Segment Start: Data records

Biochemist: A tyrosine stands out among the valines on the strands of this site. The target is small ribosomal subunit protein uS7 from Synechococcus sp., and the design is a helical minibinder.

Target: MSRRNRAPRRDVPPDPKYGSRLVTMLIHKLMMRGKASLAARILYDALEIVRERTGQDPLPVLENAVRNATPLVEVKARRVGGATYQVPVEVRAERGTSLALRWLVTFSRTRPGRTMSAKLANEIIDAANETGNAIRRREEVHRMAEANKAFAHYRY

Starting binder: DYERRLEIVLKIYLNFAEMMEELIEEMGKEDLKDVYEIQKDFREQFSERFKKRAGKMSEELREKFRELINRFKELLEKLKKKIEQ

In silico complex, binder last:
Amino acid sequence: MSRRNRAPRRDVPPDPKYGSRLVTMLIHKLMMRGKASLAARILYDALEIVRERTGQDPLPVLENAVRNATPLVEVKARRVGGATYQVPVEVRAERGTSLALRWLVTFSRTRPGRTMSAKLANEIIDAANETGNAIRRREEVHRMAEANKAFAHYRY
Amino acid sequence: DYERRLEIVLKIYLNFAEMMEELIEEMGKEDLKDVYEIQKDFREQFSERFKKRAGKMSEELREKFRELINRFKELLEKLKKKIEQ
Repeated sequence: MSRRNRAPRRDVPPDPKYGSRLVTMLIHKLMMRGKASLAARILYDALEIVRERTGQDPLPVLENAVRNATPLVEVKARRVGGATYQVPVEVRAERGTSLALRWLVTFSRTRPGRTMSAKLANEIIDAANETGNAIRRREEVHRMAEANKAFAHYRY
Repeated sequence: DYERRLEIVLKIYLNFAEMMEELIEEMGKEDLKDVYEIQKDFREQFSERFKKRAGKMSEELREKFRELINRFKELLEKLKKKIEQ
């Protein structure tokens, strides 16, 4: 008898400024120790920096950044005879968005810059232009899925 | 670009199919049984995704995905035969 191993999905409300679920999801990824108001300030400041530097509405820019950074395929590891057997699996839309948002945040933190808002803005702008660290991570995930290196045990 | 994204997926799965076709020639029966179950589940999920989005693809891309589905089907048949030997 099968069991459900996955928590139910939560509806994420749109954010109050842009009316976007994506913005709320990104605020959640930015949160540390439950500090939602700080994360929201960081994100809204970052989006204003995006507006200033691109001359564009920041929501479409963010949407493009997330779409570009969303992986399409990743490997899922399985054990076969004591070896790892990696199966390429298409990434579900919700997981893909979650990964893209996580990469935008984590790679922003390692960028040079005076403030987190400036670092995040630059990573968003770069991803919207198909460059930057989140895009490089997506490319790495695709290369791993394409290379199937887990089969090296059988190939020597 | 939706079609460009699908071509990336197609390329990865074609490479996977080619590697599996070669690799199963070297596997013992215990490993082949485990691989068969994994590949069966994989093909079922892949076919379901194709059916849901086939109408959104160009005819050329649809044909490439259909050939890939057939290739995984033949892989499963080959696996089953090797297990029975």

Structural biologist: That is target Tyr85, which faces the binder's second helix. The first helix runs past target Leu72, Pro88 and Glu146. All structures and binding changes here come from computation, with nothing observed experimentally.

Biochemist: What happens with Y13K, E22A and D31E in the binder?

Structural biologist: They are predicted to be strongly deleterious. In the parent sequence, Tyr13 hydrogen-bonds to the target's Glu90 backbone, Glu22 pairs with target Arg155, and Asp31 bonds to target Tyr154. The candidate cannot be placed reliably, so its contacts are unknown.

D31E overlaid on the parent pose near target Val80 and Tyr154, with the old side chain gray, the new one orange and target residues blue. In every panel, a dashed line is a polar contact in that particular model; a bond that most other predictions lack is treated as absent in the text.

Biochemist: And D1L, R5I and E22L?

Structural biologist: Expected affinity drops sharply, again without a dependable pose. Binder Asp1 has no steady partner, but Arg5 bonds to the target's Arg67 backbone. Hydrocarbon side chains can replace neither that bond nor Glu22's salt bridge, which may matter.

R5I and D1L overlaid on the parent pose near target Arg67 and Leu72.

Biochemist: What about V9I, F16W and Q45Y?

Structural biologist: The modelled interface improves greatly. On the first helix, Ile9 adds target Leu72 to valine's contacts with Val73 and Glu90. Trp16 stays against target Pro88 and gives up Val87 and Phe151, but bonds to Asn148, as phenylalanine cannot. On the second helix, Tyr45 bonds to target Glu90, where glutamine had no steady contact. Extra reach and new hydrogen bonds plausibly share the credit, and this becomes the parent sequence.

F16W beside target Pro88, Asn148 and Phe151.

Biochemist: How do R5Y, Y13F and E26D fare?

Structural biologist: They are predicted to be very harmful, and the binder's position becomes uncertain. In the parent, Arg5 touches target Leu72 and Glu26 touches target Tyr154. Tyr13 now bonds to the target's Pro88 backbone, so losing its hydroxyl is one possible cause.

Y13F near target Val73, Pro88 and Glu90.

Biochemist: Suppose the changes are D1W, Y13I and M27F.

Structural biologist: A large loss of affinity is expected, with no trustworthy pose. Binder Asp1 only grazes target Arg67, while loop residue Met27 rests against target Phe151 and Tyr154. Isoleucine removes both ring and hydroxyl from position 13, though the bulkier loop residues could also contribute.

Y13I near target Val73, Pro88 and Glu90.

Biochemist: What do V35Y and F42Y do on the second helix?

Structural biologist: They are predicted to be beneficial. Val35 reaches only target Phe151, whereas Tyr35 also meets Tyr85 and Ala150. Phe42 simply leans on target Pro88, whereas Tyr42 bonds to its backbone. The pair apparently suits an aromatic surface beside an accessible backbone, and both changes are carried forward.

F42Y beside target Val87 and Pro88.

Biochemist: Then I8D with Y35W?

Segment End: Data records
Segment Start: Data records

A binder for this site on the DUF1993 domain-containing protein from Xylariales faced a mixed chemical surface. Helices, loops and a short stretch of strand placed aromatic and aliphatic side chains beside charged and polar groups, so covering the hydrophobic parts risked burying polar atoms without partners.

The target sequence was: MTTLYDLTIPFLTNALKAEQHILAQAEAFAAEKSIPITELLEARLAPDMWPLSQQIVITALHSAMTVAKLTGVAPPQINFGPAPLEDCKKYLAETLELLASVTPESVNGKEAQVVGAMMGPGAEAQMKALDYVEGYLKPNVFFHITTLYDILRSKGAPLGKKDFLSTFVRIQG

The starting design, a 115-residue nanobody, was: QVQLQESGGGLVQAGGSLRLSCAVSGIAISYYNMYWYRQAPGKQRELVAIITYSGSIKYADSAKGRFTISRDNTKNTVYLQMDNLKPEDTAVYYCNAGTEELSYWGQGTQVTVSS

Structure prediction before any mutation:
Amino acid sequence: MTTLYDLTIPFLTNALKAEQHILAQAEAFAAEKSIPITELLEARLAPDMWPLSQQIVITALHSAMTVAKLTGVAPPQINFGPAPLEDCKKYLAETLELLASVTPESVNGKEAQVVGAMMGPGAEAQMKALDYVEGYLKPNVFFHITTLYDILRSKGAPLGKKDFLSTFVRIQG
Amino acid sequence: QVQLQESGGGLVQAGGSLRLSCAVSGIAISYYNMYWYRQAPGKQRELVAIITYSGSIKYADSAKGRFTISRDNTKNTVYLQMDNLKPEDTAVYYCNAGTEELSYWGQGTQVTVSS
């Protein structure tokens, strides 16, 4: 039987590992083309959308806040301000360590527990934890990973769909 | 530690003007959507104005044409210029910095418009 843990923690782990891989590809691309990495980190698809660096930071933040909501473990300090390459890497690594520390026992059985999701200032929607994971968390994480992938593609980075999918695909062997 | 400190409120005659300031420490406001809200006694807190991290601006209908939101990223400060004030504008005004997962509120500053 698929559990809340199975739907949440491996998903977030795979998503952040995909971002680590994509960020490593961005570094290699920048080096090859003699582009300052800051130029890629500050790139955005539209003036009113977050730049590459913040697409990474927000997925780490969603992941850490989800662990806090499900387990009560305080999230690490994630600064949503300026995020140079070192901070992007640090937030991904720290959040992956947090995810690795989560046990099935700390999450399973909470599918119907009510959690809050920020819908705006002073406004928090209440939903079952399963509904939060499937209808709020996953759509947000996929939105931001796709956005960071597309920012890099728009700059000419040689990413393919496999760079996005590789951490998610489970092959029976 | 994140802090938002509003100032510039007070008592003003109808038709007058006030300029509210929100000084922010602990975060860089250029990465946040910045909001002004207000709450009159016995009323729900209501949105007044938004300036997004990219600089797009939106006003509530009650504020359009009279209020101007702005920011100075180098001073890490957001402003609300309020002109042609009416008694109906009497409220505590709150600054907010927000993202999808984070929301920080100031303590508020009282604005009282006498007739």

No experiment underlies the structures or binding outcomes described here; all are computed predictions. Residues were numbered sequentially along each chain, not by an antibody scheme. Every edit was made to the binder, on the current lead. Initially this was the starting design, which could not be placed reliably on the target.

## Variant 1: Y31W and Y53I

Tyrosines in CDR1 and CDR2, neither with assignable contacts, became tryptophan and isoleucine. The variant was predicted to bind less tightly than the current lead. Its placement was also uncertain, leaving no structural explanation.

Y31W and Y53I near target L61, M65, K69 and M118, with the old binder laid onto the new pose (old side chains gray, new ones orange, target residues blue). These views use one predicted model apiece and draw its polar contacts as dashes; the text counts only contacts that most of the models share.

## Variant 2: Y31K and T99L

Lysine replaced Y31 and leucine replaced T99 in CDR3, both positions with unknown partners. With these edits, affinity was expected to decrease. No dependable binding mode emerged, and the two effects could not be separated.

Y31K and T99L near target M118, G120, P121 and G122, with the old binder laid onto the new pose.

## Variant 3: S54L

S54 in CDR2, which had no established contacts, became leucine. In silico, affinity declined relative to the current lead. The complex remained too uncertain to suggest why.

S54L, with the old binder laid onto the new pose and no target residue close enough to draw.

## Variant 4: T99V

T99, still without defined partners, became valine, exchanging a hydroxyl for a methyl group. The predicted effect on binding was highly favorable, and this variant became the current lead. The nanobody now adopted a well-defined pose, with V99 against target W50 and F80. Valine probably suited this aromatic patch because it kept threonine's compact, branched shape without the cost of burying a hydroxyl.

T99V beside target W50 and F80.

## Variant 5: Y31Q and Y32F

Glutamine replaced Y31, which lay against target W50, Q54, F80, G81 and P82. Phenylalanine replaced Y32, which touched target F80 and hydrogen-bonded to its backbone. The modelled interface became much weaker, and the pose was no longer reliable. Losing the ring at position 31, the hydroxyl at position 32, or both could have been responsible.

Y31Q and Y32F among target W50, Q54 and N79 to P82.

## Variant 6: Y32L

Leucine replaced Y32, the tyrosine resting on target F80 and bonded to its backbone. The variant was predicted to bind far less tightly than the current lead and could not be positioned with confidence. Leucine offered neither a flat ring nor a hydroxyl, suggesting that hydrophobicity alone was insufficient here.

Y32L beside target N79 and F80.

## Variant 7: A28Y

Segment End: Data records
Segment Start: Data records

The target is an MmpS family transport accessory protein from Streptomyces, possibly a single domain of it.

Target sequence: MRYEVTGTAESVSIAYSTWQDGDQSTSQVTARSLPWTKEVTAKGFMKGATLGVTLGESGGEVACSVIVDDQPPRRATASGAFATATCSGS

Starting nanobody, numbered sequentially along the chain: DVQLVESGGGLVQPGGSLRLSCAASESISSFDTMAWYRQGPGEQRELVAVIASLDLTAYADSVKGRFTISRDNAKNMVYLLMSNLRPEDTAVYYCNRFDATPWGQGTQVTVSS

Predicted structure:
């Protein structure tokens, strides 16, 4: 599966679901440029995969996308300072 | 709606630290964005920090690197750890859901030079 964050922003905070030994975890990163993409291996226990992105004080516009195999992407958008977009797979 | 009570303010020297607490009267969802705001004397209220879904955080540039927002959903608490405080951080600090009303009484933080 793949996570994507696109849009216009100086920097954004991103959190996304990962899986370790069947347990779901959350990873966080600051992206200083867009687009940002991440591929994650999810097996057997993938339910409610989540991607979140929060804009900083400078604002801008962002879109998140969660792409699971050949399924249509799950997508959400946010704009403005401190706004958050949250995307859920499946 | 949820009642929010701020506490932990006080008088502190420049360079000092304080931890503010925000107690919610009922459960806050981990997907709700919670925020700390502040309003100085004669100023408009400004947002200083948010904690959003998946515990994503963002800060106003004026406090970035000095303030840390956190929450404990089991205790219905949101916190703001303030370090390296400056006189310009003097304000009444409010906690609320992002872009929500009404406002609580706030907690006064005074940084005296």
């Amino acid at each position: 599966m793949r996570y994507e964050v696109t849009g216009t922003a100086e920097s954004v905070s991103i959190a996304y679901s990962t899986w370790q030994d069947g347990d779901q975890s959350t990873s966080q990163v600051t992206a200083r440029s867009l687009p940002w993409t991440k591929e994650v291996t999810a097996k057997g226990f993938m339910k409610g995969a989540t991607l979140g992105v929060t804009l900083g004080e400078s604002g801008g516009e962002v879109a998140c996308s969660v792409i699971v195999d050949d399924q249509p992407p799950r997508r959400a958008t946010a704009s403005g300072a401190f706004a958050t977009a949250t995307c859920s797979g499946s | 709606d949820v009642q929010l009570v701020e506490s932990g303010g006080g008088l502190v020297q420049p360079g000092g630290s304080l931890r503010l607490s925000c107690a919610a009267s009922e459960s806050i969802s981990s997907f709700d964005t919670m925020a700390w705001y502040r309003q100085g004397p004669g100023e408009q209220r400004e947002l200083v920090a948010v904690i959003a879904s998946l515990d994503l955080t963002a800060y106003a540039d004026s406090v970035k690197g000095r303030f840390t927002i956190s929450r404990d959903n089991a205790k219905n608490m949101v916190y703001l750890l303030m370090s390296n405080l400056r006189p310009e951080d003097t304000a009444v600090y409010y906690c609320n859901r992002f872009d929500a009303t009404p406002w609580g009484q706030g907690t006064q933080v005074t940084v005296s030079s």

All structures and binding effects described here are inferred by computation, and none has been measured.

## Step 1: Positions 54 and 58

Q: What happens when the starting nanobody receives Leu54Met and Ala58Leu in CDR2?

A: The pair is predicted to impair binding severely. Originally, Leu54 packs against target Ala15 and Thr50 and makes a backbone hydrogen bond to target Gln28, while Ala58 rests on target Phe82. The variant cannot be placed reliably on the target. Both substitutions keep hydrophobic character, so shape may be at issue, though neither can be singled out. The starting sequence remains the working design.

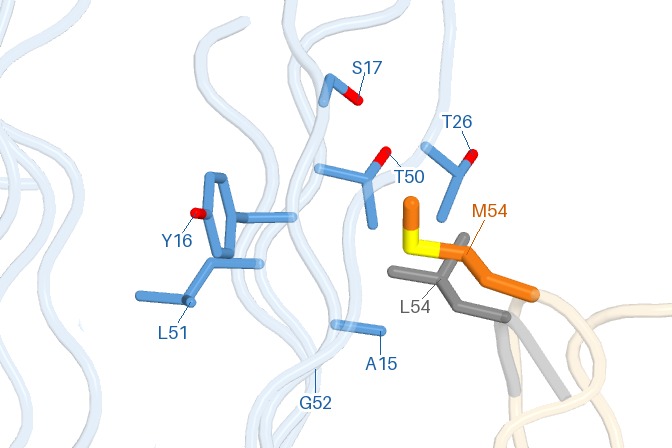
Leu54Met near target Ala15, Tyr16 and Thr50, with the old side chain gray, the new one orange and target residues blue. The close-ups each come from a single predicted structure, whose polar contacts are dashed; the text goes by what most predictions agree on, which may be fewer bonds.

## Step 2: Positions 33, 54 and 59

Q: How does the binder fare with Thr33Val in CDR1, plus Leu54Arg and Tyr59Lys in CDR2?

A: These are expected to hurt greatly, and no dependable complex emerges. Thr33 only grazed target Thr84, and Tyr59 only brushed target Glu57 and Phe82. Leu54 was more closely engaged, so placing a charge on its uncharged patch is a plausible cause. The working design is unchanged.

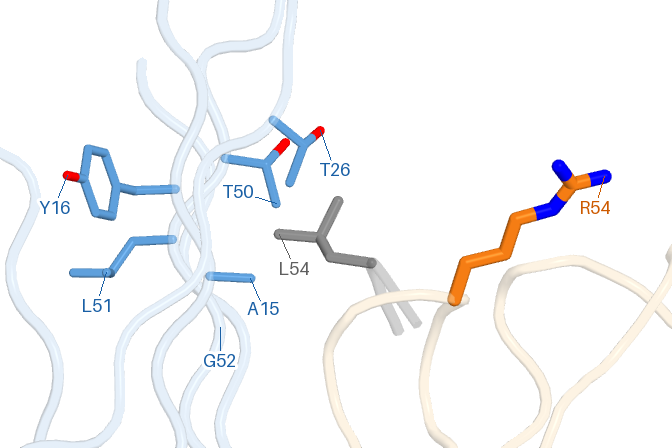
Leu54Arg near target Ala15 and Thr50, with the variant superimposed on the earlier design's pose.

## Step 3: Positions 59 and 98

Segment End: Data records

Would you copy every line of the entries in which "happens" appears?

Biochemist: What happens with Y13K, E22A and D31E in the binder?
Q: What happens when the starting nanobody receives Leu54Met and Ala58Leu in CDR2?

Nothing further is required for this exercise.